ACTION ITEM
Using the listing below, please print exactly the lines from the one with "Interviewer: Binder Thr105, in" through the one with "Thr105Arg beside target Met121.". Leave out every picture.

GIVEN ENTRIES

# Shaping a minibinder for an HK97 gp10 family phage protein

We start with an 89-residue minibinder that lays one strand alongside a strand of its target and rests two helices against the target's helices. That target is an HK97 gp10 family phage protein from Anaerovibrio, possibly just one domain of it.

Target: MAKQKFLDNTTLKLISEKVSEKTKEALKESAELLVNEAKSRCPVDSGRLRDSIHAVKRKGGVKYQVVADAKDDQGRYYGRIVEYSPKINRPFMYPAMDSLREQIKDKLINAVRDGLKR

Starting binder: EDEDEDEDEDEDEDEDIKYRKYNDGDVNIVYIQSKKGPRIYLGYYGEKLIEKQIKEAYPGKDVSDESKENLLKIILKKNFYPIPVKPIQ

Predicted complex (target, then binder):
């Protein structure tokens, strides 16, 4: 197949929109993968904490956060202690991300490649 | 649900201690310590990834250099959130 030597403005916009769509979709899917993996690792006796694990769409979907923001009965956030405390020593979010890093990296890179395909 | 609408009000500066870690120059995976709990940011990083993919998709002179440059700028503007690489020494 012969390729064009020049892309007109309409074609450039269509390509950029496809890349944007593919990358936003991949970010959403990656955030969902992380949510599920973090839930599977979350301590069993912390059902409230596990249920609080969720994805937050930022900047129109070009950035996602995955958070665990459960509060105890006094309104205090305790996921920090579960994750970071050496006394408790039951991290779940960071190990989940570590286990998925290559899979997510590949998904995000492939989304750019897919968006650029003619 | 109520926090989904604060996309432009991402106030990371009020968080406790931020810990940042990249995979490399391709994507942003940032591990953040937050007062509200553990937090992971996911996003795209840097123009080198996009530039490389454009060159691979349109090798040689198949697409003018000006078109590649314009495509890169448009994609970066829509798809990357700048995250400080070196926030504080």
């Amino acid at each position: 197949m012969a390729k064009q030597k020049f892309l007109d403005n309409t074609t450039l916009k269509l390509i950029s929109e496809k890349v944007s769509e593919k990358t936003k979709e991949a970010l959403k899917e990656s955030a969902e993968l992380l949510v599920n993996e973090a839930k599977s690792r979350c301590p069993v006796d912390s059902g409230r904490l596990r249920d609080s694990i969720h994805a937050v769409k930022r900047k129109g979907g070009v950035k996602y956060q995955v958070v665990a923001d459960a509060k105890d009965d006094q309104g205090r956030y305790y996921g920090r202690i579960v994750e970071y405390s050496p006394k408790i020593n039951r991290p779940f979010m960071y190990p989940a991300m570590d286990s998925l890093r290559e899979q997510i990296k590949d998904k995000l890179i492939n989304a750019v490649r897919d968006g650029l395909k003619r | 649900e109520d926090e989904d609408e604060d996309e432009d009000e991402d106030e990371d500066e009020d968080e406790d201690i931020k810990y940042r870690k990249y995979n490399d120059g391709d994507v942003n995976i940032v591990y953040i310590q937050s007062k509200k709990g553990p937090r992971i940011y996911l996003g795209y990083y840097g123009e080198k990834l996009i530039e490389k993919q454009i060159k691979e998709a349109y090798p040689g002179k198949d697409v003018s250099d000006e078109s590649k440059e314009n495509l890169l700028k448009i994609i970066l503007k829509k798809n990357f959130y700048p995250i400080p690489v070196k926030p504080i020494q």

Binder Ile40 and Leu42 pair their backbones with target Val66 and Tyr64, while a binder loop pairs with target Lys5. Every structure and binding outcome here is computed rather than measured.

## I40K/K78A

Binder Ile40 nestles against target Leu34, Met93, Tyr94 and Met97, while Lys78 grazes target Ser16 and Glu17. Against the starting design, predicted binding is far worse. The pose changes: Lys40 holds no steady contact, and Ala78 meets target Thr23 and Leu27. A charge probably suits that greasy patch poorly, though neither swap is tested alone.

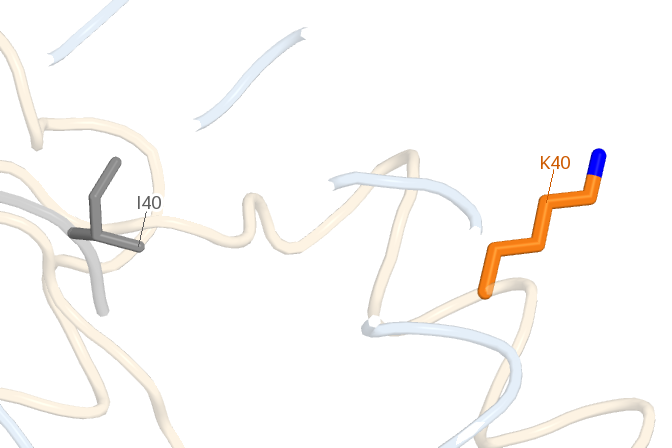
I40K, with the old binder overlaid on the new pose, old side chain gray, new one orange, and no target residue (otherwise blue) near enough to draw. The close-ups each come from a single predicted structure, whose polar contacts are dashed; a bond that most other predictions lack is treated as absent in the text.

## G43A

--

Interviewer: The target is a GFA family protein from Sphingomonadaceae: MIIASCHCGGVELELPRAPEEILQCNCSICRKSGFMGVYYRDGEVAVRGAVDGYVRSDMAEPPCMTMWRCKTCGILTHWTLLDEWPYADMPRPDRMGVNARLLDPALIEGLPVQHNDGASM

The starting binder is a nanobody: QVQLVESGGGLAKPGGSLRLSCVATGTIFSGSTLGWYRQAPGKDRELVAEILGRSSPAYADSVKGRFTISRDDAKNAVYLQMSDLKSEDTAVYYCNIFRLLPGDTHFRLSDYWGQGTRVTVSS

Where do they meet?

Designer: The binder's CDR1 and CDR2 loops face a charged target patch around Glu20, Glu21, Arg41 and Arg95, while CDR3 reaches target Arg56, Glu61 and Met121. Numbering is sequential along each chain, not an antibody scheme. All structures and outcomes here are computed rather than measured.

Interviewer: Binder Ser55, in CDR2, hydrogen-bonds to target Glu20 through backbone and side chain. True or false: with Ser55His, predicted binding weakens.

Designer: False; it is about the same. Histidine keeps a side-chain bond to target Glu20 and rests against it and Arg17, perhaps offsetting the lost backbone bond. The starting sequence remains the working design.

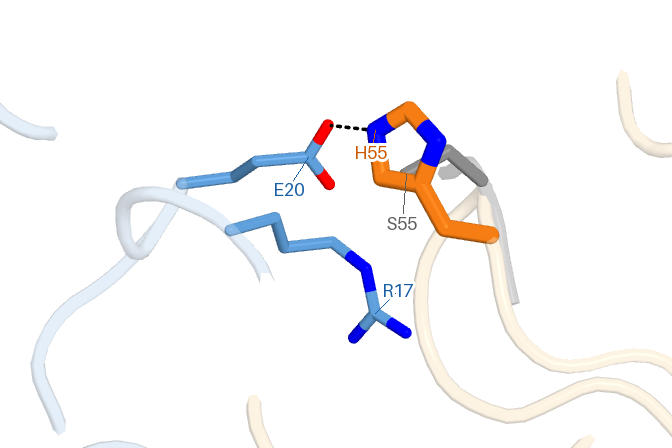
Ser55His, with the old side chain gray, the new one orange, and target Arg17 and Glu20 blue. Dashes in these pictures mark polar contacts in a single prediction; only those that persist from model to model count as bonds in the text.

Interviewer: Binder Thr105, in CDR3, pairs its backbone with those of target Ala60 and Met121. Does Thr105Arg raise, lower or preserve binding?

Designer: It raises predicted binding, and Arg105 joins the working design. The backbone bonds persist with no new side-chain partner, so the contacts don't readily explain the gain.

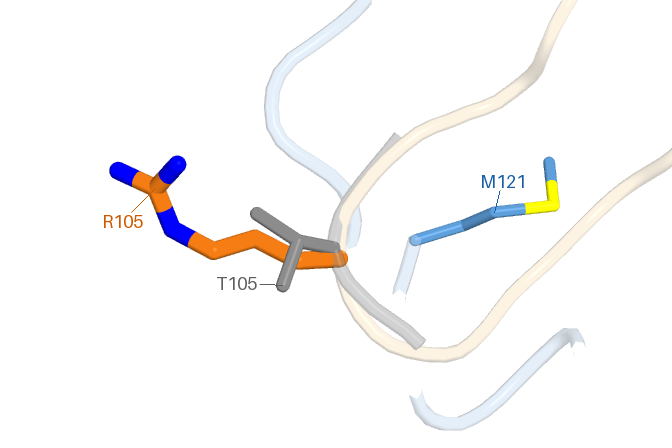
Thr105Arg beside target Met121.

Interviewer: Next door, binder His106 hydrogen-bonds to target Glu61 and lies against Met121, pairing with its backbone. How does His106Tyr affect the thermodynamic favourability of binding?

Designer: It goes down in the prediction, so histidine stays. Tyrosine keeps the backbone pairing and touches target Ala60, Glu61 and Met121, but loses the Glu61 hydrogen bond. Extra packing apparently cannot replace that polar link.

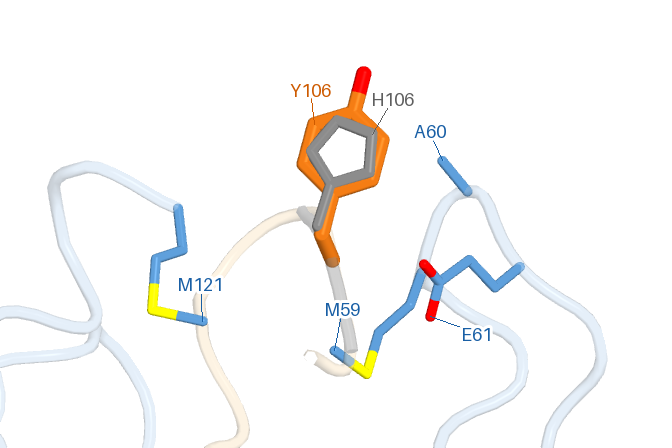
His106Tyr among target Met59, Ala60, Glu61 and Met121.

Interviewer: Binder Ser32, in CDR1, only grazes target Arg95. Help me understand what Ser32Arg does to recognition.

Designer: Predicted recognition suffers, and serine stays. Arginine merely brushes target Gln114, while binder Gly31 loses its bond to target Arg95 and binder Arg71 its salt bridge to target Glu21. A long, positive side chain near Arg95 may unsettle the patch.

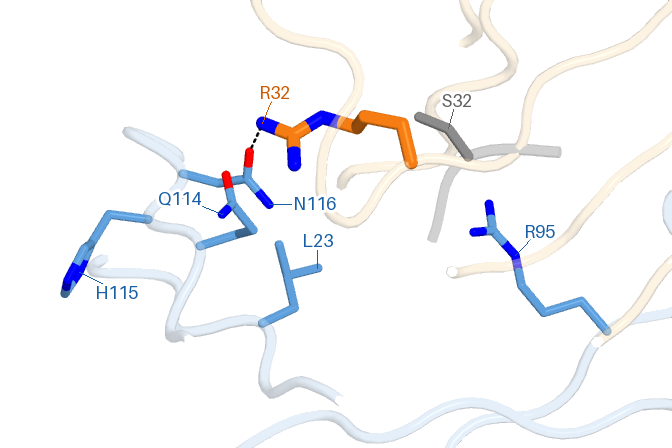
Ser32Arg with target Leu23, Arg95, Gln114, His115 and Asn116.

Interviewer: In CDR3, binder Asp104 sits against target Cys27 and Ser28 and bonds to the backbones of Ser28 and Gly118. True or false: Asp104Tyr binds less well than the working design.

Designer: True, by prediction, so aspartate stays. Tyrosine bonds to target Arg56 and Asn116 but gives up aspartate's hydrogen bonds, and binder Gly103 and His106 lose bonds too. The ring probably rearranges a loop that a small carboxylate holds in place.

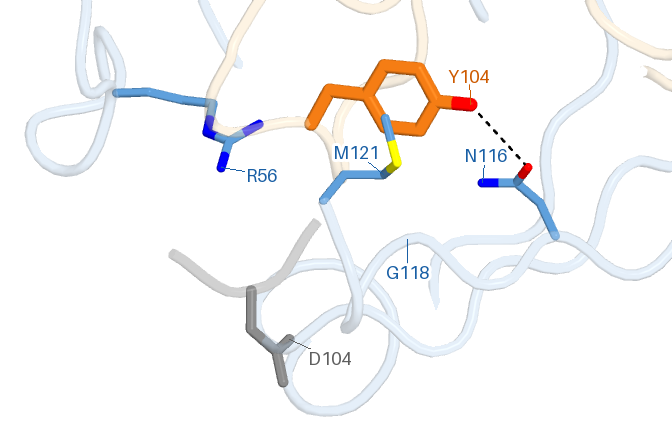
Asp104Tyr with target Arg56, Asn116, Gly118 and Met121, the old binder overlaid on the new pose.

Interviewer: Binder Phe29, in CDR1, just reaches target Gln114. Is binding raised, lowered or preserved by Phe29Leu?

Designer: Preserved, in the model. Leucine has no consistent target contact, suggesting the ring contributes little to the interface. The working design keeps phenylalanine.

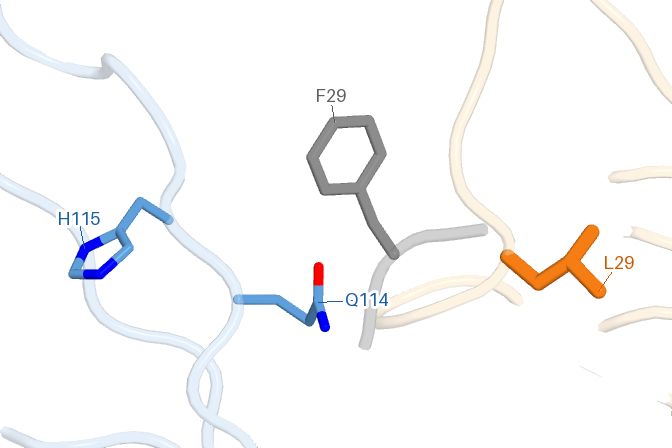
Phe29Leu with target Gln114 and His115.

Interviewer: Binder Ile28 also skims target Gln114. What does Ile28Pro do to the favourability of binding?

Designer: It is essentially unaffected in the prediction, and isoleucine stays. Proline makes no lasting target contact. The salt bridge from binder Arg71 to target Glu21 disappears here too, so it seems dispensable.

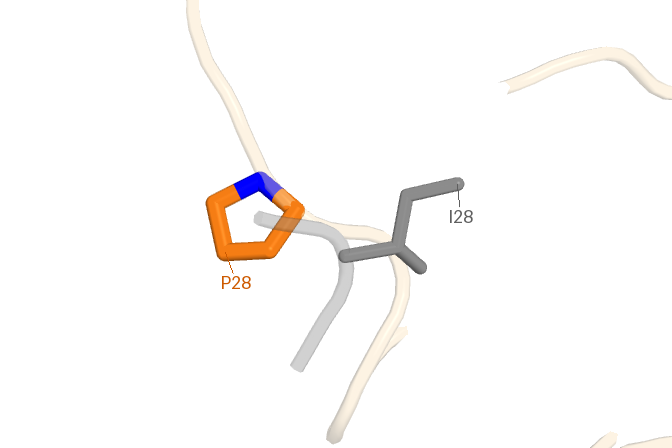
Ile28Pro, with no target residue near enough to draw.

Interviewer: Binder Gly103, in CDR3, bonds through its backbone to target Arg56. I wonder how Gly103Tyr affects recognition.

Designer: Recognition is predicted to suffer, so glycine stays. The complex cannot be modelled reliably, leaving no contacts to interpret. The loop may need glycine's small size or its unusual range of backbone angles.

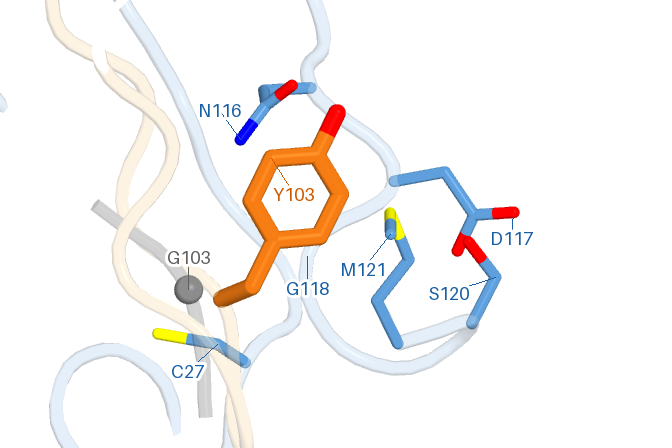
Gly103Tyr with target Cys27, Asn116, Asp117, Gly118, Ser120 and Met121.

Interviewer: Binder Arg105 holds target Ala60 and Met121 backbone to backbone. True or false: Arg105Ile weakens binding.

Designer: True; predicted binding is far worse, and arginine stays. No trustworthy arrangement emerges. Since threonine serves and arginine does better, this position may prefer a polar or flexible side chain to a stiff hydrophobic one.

TASK OUTPUT
Interviewer: Binder Thr105, in CDR3, pairs its backbone with those of target Ala60 and Met121. Does Thr105Arg raise, lower or preserve binding?

Designer: It raises predicted binding, and Arg105 joins the working design. The backbone bonds persist with no new side-chain partner, so the contacts don't readily explain the gain.

Thr105Arg beside target Met121.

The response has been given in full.